Rationale: Sarcoidosis is a granulomatous disease that primarily affects the
lung. Severe cases are treated with infliximab. Problems met in daily clinical
practice are that the optimal infliximab dose in sarcoidosis is not known and
the very high drug cost. This study aims to improve cost effectiveness and
safety.

Objective: To determine whether serum concentration guided dosing of infliximab
is not inferior to standard dosing based on bodyweight in patients with severe
sarcoidosis in terms of FVC change at 26 weeks.

Study design: Randomized, controlled, double blind study with a follow up of
one year.

Intervention: The intervention group will receive infliximab 3 mg/kg, week 0 and 2. Based on measured serum concentrations, for every patient a dose, to be given at week 6, resulting in a concentration within the target window, will be calculated. Thereafter, patients will receive infliximab every 4 weeks. Additional dose adjustments will be made based on infliximab serum concentrations. The control group will receive infliximab at the standard dose of 5 mg/kg at week 0, 2, 6 and thereafter every 4 weeks.

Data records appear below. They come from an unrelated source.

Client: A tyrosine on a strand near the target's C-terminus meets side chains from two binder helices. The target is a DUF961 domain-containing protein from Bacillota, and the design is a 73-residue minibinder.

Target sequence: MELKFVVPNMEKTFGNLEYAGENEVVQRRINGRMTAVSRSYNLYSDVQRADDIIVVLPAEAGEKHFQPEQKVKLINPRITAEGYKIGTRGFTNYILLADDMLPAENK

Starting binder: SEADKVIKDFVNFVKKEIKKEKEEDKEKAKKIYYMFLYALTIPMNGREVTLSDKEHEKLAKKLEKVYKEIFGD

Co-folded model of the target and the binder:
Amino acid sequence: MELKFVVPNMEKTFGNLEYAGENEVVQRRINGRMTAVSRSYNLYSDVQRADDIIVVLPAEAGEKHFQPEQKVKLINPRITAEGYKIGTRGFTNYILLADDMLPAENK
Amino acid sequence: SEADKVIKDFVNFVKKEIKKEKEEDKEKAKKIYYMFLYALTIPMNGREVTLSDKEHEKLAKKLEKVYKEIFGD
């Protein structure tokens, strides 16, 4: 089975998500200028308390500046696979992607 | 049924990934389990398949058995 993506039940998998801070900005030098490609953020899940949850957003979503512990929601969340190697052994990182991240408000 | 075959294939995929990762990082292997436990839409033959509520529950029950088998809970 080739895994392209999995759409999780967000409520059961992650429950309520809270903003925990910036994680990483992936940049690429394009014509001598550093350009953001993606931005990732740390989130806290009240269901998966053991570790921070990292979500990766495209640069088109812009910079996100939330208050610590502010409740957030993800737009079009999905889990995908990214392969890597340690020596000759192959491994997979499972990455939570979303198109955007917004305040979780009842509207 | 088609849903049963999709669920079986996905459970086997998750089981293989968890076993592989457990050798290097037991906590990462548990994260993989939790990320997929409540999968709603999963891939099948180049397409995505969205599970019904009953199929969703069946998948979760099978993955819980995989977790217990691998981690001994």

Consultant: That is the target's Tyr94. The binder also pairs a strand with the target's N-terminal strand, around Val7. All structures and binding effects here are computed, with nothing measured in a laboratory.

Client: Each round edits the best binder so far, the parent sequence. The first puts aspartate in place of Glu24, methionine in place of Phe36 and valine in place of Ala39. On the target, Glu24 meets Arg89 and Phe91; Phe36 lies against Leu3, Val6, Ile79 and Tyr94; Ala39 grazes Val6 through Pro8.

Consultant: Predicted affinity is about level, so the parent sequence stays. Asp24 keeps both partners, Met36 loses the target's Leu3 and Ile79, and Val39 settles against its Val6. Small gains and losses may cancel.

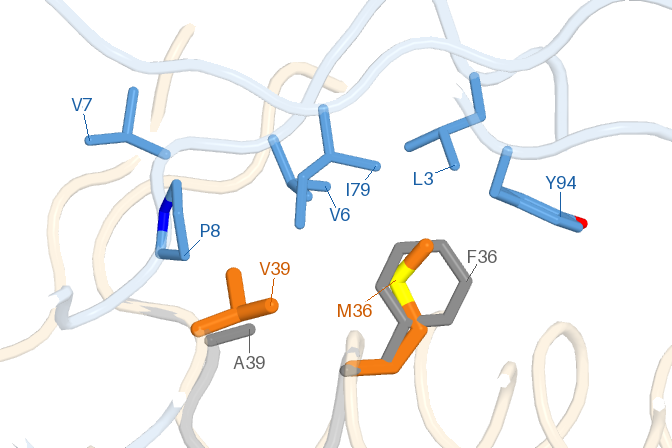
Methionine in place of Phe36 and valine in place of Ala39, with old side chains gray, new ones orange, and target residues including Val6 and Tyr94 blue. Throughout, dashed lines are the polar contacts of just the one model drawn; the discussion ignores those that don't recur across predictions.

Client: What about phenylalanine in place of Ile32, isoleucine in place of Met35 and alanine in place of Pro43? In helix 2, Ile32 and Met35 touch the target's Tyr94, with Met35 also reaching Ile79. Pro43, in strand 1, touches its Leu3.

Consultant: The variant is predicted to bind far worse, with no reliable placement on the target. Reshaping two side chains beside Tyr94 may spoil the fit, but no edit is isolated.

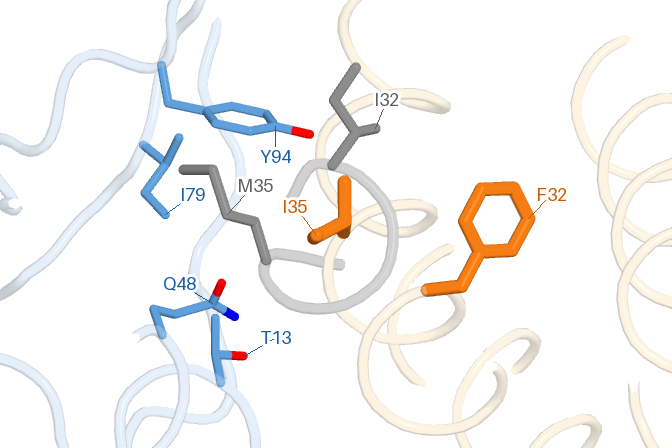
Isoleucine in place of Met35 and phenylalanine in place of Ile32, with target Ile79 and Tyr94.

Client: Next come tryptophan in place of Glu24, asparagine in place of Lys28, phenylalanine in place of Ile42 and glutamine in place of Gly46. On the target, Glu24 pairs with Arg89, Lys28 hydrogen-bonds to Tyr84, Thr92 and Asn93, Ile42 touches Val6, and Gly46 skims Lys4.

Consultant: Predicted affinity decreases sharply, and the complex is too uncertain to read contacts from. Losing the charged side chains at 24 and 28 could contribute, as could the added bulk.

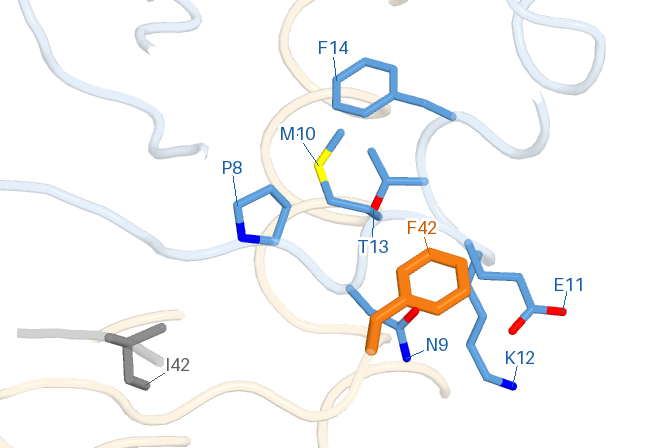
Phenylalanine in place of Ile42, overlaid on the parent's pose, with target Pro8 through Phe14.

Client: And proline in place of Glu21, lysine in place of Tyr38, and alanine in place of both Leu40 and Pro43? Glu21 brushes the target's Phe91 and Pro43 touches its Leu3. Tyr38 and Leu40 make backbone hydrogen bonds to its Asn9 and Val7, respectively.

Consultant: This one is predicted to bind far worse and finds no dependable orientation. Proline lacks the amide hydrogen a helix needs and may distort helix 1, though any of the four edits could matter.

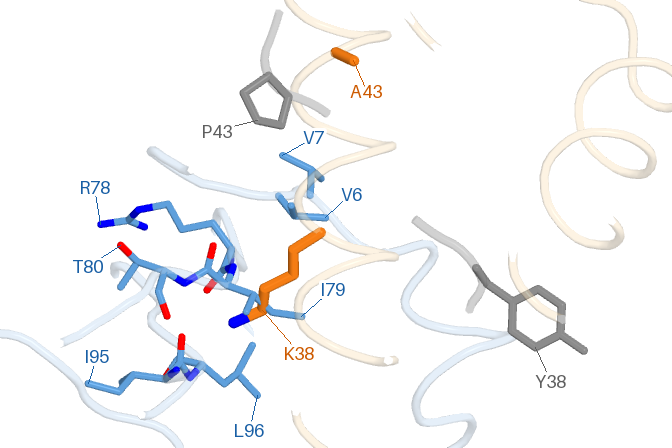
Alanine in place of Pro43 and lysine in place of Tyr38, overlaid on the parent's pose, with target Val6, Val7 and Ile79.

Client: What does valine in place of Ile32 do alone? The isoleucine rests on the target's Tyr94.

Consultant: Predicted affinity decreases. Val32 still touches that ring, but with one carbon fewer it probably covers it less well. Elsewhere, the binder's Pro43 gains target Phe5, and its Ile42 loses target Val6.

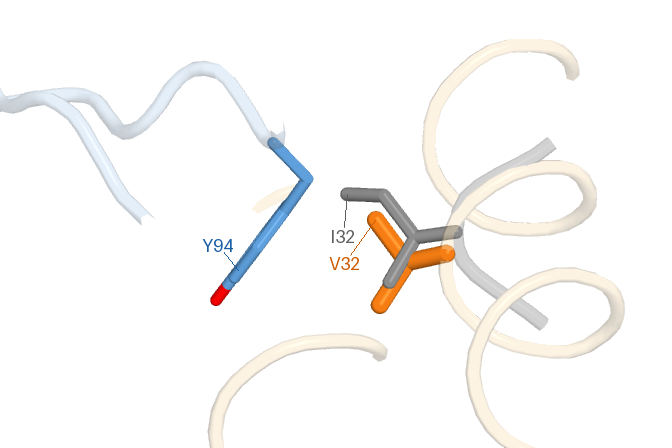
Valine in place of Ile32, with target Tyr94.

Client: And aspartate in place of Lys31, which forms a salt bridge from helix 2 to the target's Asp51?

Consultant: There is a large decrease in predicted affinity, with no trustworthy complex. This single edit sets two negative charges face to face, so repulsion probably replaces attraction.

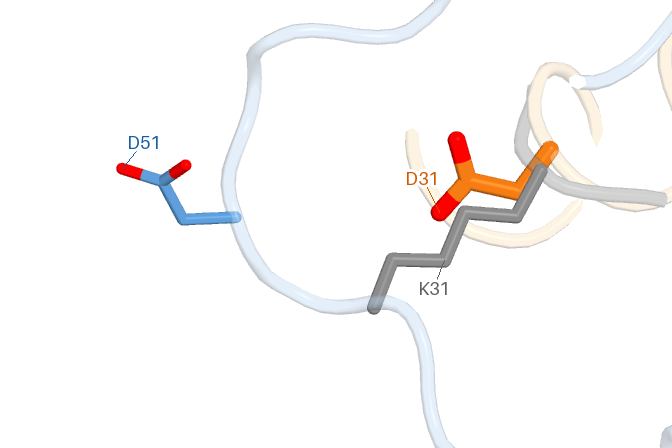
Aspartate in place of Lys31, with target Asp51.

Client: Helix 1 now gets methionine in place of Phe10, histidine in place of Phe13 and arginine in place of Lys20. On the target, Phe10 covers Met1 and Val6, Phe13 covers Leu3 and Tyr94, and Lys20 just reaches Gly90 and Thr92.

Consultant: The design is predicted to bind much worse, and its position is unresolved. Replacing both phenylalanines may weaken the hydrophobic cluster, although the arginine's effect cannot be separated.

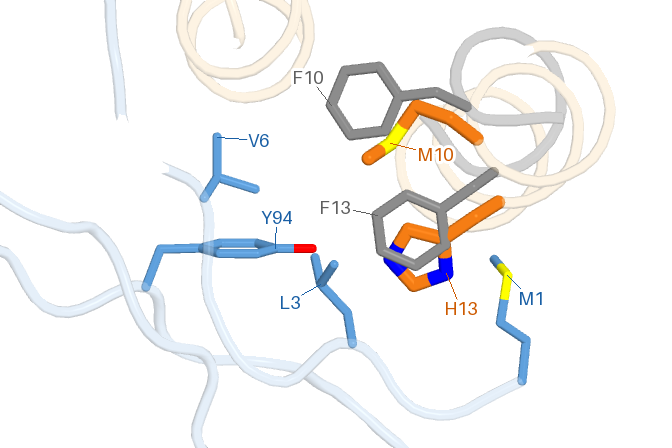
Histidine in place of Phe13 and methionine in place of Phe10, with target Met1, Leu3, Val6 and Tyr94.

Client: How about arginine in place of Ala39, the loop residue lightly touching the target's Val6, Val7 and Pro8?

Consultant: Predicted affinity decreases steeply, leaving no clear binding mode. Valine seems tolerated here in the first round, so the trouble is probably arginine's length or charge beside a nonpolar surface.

Nature and extent of the burden and risks associated with participation,
benefit and group relatedness: The burden and risks are minimal and consists of
several venipunctures, patients have to fill out questionnaires at 4
timepoints. Patients in the intervention arm will receive lower infliximab
dosages. However, at any time during the study the treating pulmonologist can
indicate that an individual patient must receive the maximal dose of 5 mg/kg
e.g. in case of rapid progression of the disease.
Revenues: It is expected that drug cost will decrease by approximately 2
million Euro*s per year in The Netherlands and drug safety might improve.